Yani, Samanyolu ile ters yönde dönen galaksiler daha parlak görünüyor olabilir. Eğer Samanyolu’nun kendi dönüş hızı düşündüğümüzden daha fazla etki ediyorsa, kırmızıya kaymış uzak evrende bu galaksiler olduğundan fazla temsil ediliyor olabilir.

Shamir bu konuda şunları söylüyor:
“Eğer durum buysa, uzak evrendeki mesafe ölçümlerimizi yeniden kalibre etmemiz gerekecek. Bu kalibrasyon, evrenin genişleme hızlarındaki farklılıklar gibi çözülmemiş bazı diğer kozmolojik soruları da açıklayabilir. Hatta bazı galaksilerin evrenden daha yaşlı görünmesinin sebebi de bu olabilir.”
Sonuç olarak, bu ilgi çekici çalışma, daha birçok gözlem ve veriye ihtiyaç duyulduğunu ortaya koyuyor.
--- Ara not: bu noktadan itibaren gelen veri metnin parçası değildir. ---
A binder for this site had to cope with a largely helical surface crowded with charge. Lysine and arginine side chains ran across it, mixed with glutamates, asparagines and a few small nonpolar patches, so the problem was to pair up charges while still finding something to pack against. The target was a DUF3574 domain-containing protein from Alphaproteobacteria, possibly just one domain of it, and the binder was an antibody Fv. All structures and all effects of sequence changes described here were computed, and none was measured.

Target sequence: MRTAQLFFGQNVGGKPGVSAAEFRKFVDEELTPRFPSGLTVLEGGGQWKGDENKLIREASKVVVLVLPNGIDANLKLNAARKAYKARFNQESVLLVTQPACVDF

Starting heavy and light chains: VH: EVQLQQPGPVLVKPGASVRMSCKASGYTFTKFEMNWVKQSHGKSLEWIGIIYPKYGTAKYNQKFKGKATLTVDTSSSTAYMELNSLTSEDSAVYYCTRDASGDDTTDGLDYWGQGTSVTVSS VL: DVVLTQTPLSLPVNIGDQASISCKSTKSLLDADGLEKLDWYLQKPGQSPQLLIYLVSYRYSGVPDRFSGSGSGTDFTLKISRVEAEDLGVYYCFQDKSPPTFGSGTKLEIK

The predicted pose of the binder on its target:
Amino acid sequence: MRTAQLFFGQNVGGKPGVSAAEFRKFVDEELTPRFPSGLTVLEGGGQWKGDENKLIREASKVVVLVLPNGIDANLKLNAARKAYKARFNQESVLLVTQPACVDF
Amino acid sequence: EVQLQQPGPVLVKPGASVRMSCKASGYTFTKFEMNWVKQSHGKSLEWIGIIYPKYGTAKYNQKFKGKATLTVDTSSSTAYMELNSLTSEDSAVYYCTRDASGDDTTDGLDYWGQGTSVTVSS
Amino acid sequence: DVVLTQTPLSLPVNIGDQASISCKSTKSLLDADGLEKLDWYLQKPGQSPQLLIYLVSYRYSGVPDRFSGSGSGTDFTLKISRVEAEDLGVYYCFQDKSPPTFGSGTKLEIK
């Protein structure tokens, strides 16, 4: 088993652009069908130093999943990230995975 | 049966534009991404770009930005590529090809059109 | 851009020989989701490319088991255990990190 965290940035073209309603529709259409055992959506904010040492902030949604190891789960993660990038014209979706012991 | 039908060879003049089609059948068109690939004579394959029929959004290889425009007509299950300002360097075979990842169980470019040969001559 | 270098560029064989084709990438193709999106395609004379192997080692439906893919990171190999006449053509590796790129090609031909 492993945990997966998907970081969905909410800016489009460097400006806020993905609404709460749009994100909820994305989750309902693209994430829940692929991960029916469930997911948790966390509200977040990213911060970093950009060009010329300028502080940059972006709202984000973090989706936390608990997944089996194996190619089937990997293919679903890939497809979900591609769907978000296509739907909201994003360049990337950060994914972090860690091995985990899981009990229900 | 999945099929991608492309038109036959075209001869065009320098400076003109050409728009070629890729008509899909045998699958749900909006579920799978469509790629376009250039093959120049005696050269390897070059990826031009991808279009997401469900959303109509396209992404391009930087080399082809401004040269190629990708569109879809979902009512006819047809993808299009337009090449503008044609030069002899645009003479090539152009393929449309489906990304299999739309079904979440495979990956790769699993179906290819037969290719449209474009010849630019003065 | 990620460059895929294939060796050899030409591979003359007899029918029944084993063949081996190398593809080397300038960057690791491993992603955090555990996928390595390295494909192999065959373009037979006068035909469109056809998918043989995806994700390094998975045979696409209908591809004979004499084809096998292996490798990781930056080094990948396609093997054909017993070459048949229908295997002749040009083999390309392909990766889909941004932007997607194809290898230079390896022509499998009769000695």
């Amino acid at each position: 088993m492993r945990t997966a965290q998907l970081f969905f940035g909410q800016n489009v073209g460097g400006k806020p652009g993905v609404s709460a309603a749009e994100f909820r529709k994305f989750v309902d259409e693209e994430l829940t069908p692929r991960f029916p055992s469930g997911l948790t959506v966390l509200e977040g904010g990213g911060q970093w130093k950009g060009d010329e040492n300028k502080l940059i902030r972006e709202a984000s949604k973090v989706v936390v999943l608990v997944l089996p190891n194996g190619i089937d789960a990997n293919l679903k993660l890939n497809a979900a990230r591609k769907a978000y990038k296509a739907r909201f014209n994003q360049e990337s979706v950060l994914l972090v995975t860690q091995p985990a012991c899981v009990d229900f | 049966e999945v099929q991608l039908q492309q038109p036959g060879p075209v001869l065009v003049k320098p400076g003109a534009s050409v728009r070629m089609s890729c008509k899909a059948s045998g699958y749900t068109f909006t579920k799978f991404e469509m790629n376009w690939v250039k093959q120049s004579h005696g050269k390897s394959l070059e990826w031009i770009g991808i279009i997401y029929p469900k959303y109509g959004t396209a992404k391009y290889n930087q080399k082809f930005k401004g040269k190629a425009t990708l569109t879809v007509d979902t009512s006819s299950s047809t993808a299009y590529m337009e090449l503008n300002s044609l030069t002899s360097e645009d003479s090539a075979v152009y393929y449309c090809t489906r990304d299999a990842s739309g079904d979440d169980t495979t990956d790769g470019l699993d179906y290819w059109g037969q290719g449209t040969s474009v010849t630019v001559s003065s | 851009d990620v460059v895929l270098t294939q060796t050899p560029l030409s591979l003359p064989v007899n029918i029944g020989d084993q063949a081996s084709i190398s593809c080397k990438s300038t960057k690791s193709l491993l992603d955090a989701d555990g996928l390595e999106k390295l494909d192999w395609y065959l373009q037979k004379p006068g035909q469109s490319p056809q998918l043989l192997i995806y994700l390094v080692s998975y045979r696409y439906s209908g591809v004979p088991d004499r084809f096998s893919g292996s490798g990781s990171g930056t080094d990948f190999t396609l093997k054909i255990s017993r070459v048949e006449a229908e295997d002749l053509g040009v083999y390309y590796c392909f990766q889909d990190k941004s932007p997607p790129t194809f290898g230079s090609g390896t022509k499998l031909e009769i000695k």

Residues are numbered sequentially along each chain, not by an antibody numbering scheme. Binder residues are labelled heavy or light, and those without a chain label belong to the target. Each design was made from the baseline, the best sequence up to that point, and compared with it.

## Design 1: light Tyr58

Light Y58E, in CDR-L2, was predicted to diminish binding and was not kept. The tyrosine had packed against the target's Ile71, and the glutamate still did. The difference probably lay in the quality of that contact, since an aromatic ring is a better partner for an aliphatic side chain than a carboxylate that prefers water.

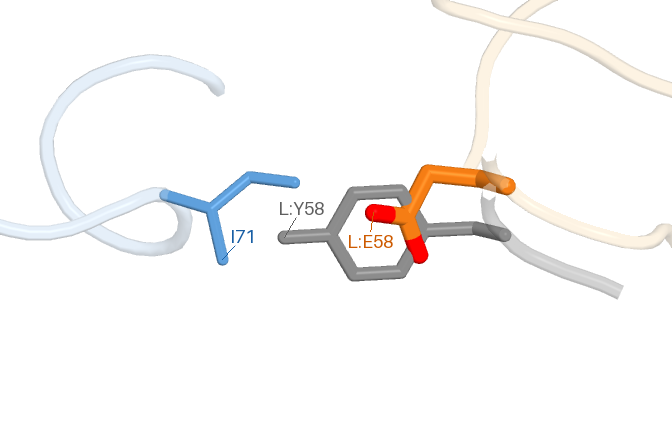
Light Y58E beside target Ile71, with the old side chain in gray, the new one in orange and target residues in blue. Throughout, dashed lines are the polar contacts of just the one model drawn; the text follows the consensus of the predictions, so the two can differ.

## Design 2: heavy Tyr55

Bulguların doğruluğu teyit edildikten sonra, hangi açıklamanın geçerli olduğu netlik kazanacak.
Söz konusu çalışma, Monthly Notices of the Royal Astronomical Society dergisinde yayımlandı. Haberin erken bir versiyonu ilk olarak Mart 2025’te paylaşılmıştı.